Ai meu Deus, mais esse chororô esquerdista… “fascismo” virou argumento de quem perdeu o poder. Quem vive de Bolsa Família só quer mais do governo de graça — ao invés de aprender a investir no exterior, expand own horizon, construir patrimônio de verdade.

Augusto Silva

18/04/2026

Moisés Mendes está certíssimo: fascismo é como fungo — se você acha que acabou, ele volta mais forte quando há brechas. Dez anos de retrocessos institucionais debilitam o país e permitem que narrativas autoritárias floreiem. O alerta é urgente: democracia exige vigilância constante, participação popular e respeito irrestrito aos direitos civis — nada menos.

Celio Fazendeiro

18/04/2026

Ah, vai dizer que isso de “ameaça de fascismo” é novidade? Esses esquerdistas vivem no mundo da lua! Vocês ficam aí chorando pelo impeachment dizendo que “golpe institucional”, “mutação fascista”… Mas vão continuar achando que índio e floresta são prioridade sobre trabalho e ordem? Vocês são cegos mesmo, ou atuam de má-fé?

    Mariana Ambiental

    18/04/2026

    Meu caro Célio, reparar que “ameaça de fascismo” está presente há tempos não é choradeira — é análise crítica de padrões de autoritarismo que já se repetiram no mundo inteiro. Priorizar índio e floresta não é idealismo vazio, é justiça e sobrevivência — e quem ignora isso alimenta o problema, não resolve.

Zé Trovãozinho

18/04/2026

Esse medo reativo de “fascismo sempre por trás da cortina” já virou samba de uma nota só. Venezuela, Cuba, STF… é o repertório básico do argumento vazio, focalizando inimigos imaginários em vez de apresentar propostas concretas.

    Alice T.

    18/04/2026

    Rapaz, dizer “argumento vazio” sem mostrar dados é o mesmo que gritar “fake news!” – vazio também. Que tal você trazer exemplos concretos de onde esse “medo reativo” está sendo empregado politicamente, invés de apagar o incêndio dizendo só que ele não existe?

Renato Professor

18/04/2026

É estarrecedor constatar que, passados dez anos, o fascismo continua atuando como parasita institucional, moldando discursos e políticas sem que muitos sequer reconheçam seu veneno. A denúncia de Moisés Mendes é urgente: ignorar esse risco é legitimar a barbárie em versão diluída, mas igualmente letal.

Beto Engenheiro

18/04/2026

É, mais um alerta que não podemos ignorar: corpo protegido por lei sem democracia de fato sobra é fachada.
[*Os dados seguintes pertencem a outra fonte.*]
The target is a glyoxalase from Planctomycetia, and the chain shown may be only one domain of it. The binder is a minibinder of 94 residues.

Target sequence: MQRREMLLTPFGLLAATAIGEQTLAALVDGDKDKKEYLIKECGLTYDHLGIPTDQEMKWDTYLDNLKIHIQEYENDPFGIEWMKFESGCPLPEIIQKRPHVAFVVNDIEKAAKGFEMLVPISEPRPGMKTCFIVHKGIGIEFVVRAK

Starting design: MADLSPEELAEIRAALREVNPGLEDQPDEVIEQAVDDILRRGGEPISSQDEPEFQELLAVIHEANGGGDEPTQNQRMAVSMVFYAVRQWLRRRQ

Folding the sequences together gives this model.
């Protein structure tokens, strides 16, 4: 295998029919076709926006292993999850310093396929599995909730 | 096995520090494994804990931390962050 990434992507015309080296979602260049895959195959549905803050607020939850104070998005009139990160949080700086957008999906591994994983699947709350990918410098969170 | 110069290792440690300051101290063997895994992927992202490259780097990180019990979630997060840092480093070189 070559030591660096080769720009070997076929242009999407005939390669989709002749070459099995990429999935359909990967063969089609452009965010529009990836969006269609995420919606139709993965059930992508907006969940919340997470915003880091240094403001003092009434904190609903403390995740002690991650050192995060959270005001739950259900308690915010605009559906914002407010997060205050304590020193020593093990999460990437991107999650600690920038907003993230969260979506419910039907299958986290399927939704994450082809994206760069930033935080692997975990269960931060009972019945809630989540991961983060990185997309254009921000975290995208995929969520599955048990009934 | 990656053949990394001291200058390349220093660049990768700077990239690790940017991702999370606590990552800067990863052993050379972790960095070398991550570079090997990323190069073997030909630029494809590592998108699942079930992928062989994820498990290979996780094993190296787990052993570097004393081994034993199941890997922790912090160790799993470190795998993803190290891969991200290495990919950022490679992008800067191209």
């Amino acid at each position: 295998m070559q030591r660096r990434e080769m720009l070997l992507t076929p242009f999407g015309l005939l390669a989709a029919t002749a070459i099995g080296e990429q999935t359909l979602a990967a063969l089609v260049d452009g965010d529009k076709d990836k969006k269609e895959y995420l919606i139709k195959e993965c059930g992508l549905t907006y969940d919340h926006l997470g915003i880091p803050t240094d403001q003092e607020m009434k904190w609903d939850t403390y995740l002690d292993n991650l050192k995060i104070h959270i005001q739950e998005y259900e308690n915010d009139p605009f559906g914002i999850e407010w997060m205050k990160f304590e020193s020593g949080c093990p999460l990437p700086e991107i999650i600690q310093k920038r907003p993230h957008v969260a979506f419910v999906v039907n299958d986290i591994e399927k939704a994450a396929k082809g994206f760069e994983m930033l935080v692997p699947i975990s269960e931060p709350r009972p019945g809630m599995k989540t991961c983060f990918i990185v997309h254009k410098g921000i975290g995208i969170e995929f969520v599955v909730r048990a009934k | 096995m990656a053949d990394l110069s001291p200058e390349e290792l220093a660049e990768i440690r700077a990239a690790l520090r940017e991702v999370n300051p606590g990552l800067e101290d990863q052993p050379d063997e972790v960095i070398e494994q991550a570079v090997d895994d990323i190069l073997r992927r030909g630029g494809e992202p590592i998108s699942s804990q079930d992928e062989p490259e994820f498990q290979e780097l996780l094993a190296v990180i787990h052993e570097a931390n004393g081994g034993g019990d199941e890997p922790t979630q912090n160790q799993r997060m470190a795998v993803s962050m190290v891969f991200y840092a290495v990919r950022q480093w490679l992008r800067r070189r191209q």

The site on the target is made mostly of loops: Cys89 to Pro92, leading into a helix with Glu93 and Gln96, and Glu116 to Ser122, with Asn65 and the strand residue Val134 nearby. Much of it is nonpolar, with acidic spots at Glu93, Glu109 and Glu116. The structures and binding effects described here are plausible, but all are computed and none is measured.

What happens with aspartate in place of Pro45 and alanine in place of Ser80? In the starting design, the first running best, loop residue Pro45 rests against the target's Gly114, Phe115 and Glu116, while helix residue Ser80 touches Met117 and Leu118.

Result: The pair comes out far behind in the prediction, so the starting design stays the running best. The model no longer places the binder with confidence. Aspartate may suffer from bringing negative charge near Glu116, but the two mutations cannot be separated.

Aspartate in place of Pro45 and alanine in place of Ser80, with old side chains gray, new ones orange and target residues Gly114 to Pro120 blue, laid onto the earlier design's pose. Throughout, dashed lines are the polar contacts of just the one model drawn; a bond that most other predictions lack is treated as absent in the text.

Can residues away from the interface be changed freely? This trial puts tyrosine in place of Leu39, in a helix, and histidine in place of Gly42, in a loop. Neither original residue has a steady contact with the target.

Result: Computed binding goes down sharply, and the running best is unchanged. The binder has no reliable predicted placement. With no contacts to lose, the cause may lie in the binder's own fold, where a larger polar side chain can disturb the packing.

A gente precisa de instituições fortes e investimentos reais em educação cívica — porque conversa fiada não freia extremismo.

Francisco de Assis

18/04/2026

Esse silêncio de muita gente que chamou de “história” tá custando caro: o golpe de 2016 plantou uma semente de autoritarismo que floresce todo dia. Se não combatermos essa ameaça com firmeza, o fascismo vai engolir tudo que conquistamos — mas uma coisa é certa: não vamos cair calados.

Marcos Conservador

18/04/2026

Agora o óbvio virou alerta: fascismo em mutação não se vai de férias, só muda de uniforme. Quem ignora o passado deixa de enxergar o presente — e aí o golpe, institucional ou não, vira rotina.

    Clarice Historiadora

    18/04/2026

    Perfeito, Marcos — só que a memória tem sido meticulosamente apagada: golpistas se mascaram de “usuários da democracia” enquanto desmontam instituições com a paciência de veneno de cobra. Quem acha que o uniforme mudou, na verdade, está distraído com propaganda.